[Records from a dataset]
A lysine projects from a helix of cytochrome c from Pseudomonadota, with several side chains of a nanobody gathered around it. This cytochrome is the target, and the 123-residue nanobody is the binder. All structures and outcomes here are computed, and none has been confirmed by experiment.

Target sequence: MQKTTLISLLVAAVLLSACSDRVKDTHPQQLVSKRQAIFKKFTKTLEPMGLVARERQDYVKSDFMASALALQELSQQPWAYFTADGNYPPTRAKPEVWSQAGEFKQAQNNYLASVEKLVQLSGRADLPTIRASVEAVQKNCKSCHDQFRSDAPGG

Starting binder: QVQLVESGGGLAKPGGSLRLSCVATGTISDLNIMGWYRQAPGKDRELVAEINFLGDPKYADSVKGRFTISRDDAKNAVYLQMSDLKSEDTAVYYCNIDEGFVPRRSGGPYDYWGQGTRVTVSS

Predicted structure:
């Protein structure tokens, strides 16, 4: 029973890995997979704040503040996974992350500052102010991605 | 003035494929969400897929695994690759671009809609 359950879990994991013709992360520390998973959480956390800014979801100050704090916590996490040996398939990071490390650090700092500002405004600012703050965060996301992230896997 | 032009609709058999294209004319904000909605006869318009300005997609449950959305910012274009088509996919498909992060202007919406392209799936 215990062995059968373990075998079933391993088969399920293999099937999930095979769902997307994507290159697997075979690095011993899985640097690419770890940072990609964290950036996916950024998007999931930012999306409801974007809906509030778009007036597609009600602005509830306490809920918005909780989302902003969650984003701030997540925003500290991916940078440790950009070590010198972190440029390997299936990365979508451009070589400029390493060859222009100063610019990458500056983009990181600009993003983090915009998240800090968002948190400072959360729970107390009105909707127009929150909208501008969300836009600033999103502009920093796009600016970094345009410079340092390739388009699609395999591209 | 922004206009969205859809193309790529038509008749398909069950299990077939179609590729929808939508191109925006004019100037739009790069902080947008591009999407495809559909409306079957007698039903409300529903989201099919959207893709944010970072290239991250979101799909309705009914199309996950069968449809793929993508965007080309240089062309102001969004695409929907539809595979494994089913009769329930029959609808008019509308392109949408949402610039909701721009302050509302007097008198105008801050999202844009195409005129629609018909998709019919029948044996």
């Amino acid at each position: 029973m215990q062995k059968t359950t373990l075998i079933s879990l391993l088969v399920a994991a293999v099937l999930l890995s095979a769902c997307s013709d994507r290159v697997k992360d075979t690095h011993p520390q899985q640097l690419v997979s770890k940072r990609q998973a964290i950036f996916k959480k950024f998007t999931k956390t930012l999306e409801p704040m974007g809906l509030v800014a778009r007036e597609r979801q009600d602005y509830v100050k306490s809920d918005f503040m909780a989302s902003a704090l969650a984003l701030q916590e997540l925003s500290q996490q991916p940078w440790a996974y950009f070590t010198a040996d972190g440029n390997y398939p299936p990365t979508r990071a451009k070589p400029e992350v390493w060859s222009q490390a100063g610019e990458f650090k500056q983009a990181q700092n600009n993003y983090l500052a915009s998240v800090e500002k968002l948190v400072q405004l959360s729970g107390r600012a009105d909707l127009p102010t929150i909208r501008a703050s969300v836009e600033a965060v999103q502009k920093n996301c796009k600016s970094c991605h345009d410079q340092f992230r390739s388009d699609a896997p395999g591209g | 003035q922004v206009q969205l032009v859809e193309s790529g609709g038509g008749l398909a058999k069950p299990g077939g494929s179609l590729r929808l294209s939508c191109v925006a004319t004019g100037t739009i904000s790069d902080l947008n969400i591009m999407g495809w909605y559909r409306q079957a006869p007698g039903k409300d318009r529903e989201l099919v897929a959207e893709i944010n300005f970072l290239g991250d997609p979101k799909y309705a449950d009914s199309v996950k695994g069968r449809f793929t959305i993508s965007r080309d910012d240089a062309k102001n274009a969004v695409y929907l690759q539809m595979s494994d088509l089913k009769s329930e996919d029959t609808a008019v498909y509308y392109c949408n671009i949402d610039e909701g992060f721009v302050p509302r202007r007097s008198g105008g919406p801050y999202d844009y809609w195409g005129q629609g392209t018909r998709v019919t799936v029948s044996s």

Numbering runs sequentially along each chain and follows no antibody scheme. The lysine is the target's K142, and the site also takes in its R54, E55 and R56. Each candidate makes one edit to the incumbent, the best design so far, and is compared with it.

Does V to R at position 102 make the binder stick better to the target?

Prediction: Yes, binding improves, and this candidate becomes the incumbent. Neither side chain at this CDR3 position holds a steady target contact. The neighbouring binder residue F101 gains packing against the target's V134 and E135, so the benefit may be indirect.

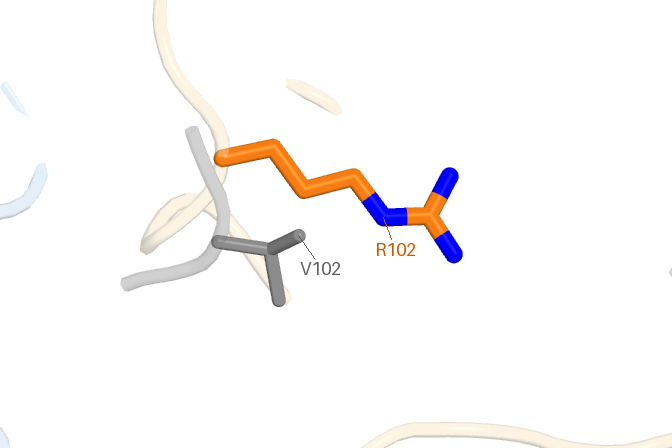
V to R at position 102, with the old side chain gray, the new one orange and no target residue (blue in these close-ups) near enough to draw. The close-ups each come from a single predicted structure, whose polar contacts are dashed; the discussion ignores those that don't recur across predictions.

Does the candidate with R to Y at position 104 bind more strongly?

Exercise objective: Exactly how many lines of the records above contain "Does"? Please state only the number.

Reply: 2